Although Lopez enjoys her time in the classroom, she believes teaching and her creative process are completely different. For her, the creator and the critic are separate entities, and the strict analyses that classes focus on actually hinders her creative process.

“Art is created from the whole individual,” she said. “Sometimes in an early draft, you have to channel your physical memories, your emotional memories. It doesn’t help you to put it in a logical sense. Sometimes the point of a work of art is that it doesn’t hold intellectual sense. It holds an emotional core.”

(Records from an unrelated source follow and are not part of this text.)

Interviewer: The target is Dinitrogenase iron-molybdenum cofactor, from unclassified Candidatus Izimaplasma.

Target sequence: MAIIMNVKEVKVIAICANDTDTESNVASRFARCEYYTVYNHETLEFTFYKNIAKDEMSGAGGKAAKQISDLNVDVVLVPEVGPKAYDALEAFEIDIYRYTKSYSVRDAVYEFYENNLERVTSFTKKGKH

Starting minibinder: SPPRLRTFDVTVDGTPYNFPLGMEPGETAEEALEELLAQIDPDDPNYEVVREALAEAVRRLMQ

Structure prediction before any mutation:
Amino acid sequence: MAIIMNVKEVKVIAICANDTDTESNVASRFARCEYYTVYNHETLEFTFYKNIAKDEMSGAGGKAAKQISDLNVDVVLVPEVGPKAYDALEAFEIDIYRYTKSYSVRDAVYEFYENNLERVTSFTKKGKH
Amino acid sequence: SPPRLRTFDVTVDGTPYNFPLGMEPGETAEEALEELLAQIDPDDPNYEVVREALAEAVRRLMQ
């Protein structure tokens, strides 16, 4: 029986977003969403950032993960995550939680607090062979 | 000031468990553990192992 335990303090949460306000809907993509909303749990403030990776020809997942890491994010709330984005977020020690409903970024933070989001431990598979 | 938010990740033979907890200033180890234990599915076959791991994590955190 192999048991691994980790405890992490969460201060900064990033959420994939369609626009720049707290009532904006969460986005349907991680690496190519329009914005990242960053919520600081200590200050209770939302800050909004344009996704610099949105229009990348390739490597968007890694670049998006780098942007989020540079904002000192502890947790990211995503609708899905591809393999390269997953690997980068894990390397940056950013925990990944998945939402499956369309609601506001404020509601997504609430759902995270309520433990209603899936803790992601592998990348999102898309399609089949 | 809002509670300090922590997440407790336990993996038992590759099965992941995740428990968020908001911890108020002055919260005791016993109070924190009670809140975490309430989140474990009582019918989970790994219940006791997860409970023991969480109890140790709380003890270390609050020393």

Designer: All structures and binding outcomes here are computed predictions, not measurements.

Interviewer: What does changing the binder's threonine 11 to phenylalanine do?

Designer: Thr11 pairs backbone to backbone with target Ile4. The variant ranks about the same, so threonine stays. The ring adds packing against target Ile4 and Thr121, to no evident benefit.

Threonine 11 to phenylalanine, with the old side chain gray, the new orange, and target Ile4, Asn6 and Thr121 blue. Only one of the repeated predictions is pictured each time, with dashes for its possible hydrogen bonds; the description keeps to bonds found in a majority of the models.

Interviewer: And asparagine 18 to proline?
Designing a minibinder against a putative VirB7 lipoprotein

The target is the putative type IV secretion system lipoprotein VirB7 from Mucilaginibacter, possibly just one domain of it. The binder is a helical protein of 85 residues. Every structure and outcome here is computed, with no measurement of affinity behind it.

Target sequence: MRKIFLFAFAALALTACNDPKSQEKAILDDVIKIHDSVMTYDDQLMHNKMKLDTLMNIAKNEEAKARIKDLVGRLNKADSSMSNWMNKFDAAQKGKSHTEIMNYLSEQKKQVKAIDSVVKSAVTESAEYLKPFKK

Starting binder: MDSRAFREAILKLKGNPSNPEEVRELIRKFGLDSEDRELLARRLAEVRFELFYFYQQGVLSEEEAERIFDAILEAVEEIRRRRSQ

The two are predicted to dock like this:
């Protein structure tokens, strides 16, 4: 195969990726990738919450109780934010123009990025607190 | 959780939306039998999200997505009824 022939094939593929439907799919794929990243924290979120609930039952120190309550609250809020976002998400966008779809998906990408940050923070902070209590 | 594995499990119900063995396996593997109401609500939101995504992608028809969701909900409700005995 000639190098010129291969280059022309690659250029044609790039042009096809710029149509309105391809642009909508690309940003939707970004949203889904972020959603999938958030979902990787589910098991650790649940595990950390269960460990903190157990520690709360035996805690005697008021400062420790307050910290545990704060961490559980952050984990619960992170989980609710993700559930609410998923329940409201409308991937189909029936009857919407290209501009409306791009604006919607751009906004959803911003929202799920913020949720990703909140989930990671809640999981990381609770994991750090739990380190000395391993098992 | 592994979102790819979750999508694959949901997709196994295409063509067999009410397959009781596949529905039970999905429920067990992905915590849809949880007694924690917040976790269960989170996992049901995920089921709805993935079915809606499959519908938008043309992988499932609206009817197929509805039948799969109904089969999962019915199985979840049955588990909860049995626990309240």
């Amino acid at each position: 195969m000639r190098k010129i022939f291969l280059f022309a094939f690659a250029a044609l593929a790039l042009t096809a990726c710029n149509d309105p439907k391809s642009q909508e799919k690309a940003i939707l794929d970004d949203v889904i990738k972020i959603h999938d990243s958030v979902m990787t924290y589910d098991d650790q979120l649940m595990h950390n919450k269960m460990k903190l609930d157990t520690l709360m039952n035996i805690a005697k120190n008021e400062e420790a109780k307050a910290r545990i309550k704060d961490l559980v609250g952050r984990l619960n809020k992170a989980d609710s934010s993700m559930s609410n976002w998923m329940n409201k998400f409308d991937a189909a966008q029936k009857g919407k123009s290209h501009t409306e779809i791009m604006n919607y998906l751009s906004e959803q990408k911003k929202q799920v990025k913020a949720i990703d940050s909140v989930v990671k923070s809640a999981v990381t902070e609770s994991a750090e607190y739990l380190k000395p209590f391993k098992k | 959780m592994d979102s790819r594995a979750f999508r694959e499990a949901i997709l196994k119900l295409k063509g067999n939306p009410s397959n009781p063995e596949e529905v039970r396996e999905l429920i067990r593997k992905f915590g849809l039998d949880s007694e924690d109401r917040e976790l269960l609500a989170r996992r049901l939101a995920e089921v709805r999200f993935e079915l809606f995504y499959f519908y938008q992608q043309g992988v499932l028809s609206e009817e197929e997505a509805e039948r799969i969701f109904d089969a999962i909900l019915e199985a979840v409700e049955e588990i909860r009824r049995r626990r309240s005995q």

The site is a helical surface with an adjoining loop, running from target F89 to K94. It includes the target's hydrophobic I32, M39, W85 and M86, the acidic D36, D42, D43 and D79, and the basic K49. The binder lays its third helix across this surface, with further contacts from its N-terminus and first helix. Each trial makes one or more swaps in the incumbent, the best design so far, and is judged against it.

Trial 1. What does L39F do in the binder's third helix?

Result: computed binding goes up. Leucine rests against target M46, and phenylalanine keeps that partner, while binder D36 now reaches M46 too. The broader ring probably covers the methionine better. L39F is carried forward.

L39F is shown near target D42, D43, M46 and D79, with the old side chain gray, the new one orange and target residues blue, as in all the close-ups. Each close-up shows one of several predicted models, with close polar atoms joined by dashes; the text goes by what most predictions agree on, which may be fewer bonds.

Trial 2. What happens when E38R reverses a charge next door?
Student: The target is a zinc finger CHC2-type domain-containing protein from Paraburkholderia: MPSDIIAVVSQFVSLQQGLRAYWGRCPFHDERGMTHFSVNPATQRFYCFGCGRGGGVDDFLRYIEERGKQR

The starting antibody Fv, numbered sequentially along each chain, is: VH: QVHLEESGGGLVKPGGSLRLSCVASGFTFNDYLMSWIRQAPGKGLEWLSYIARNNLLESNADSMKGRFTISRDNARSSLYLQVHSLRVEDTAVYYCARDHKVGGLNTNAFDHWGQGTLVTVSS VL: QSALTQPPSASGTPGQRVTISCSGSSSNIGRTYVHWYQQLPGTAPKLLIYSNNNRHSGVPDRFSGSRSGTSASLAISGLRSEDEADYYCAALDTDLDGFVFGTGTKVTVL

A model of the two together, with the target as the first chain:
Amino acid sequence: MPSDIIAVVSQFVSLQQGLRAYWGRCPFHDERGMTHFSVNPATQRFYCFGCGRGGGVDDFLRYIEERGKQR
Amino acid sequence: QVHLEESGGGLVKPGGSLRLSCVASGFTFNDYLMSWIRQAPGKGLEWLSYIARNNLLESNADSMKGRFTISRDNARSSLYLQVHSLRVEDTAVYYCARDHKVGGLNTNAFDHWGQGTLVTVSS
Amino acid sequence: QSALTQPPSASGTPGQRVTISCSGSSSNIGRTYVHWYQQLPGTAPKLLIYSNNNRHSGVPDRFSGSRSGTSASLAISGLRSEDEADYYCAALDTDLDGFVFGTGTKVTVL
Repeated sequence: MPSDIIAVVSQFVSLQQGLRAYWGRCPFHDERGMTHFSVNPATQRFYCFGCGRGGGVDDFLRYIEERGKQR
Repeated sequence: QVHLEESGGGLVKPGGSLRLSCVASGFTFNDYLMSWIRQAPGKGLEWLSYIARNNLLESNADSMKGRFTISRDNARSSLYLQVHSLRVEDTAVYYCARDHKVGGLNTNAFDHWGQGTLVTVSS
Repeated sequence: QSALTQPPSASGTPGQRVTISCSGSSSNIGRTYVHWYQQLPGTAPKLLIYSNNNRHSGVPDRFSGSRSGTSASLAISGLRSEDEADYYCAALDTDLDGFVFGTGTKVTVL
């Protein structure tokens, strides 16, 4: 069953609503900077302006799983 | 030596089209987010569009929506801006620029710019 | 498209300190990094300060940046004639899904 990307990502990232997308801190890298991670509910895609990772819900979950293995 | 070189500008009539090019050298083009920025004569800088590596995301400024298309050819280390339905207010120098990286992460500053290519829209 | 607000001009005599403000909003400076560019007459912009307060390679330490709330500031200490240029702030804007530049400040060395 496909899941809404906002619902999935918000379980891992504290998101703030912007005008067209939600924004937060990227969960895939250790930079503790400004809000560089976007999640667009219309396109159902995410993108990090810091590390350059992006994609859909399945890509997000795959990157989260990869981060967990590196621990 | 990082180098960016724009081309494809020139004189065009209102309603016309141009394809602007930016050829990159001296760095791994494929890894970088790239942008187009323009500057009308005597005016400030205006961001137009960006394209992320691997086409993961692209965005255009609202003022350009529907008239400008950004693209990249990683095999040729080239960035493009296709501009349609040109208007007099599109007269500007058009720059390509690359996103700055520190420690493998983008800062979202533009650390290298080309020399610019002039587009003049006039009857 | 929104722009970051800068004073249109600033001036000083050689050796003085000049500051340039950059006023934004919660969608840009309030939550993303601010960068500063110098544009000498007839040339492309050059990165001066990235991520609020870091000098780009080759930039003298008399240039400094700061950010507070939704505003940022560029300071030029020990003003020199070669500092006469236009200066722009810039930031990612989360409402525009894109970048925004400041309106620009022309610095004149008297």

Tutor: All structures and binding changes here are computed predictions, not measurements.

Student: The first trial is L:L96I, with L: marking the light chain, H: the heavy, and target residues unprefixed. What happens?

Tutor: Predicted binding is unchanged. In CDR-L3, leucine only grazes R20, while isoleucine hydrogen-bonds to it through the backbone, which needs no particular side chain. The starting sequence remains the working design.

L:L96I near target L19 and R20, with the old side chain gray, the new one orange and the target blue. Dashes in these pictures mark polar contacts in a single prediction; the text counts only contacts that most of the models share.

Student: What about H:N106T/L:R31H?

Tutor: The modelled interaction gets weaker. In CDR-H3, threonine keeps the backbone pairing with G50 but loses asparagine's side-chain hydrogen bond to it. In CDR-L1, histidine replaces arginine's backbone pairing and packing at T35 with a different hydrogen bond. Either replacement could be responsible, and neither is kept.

Lopez encourages anyone who feels drawn to theatre to fully pursue their passion—experience from participation is the most important factor for success. She believes that every individual has a unique voice that deserves to be heard in the world, and if writing is the best medium for expression, practice and resilience are keys to fulfilment.

“Writing is a constant exercise in looking outward at the world and also looking inward,” Lopez said. “I always tell my students, ‘Your piece doesn’t have to be perfect, it just has to be yours.’”

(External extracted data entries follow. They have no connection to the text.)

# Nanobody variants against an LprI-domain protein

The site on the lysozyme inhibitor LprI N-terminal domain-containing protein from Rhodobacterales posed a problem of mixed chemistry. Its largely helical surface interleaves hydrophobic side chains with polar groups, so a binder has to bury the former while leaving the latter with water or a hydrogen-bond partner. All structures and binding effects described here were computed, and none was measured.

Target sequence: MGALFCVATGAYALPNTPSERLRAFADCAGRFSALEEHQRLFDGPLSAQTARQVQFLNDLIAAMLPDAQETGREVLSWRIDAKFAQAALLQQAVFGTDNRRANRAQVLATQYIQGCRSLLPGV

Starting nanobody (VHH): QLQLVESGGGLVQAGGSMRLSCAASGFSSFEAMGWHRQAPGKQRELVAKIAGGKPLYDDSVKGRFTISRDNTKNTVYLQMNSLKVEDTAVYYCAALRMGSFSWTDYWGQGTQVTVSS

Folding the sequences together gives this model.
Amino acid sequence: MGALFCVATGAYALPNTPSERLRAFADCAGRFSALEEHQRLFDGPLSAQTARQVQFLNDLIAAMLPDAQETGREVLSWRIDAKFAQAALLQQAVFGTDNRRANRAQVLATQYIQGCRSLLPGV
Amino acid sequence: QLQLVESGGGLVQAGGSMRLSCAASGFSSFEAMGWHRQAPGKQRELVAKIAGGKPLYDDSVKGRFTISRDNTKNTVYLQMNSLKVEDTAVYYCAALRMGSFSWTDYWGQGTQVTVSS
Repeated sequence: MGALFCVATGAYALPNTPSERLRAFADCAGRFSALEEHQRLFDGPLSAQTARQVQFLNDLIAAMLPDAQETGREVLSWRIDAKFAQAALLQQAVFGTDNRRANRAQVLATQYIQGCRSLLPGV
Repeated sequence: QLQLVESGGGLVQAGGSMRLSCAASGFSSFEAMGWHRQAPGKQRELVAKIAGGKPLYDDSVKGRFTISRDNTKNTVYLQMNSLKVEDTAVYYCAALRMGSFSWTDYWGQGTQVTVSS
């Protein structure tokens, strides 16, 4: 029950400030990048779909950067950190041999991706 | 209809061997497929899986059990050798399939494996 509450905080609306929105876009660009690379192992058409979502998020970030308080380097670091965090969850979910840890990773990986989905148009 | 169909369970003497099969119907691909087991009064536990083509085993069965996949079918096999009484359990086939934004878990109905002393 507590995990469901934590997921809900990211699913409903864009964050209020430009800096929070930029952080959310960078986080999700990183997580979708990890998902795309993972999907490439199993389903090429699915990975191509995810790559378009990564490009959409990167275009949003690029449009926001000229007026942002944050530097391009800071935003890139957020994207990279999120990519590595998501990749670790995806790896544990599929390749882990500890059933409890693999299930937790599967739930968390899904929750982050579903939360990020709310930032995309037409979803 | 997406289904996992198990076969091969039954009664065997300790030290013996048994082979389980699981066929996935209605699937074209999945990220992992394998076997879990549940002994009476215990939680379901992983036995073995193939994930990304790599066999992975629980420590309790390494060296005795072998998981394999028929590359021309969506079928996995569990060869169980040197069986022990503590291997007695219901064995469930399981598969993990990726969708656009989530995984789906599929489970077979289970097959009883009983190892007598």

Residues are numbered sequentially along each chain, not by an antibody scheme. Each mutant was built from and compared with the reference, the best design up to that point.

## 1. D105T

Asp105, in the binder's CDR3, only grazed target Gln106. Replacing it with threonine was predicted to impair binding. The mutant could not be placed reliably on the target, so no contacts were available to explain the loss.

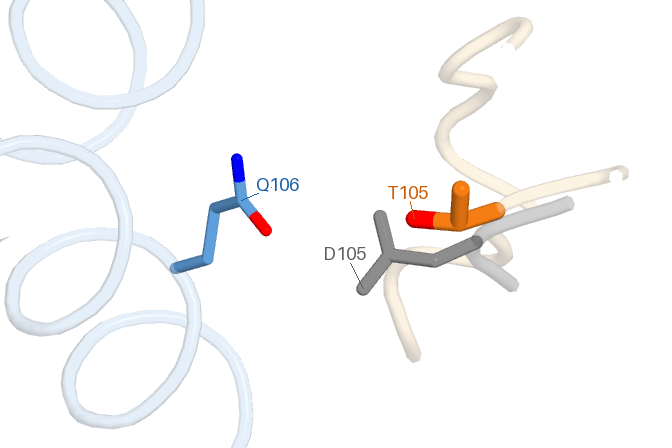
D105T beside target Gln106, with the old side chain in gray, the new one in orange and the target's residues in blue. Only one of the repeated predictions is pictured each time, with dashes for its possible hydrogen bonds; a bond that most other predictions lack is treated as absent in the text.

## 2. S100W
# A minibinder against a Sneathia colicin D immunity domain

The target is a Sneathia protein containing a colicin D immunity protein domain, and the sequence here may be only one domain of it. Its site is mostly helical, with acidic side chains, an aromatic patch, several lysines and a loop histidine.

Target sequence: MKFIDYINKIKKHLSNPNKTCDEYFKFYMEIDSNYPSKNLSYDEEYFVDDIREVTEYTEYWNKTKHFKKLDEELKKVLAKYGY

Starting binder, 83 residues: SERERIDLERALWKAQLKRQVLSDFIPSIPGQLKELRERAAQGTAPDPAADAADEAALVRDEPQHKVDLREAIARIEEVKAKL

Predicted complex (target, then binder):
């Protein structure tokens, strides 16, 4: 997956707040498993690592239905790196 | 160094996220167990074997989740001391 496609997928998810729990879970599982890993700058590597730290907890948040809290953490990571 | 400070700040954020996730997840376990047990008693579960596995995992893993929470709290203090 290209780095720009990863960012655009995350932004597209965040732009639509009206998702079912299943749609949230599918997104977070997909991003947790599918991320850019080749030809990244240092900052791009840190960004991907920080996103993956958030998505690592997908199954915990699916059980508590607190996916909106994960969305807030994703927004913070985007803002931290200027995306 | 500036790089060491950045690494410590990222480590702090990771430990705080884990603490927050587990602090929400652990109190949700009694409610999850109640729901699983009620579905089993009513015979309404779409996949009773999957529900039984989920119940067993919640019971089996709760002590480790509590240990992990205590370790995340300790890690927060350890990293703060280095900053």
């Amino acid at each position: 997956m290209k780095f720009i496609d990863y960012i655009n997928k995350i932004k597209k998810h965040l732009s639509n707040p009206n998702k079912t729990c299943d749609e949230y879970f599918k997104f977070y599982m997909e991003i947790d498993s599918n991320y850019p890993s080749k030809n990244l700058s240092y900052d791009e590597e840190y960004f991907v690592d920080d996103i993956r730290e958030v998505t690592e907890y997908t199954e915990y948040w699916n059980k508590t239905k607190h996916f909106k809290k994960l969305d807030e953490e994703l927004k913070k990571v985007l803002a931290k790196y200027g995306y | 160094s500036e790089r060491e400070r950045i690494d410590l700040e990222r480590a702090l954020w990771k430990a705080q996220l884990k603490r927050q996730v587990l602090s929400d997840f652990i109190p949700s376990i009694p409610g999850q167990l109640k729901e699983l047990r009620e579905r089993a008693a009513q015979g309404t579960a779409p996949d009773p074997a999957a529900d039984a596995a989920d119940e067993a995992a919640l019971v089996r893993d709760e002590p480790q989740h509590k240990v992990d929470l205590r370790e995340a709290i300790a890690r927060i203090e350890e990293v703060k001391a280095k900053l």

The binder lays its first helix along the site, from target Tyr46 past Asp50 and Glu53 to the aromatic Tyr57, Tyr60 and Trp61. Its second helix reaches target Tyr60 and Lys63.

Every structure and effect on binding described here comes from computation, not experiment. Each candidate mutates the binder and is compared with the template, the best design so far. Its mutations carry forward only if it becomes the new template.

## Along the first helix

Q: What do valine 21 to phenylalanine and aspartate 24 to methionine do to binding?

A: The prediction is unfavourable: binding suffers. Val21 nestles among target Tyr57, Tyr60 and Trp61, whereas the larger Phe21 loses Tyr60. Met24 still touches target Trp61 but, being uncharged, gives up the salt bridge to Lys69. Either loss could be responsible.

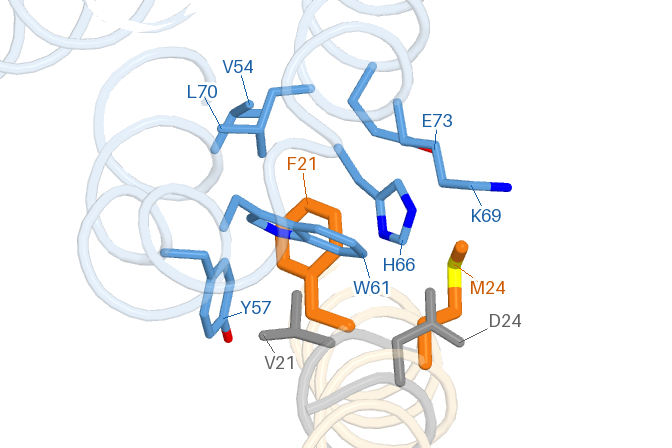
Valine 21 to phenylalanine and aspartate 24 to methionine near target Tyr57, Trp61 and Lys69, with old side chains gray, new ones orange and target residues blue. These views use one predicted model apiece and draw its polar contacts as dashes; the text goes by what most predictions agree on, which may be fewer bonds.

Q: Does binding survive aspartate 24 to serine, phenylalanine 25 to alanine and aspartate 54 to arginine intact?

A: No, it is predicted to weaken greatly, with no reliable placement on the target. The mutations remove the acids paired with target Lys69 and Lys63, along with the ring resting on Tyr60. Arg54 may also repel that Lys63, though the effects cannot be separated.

Beyond engaging creatively in theatre, Lopez reminds students interested in theatre of other ways to get involved. Designing, fundraising, and marketing are other ways to become professionally engaged in theatre, and even just going to performances can help support the arts.

Most importantly, Lopez stresses the necessity of a support system around young artists and the ability to separate constructive criticism from simply malicious negativity.

“You have to surround yourself with people who believe in you and in your voice, and you have to listen to them,” Lopez said.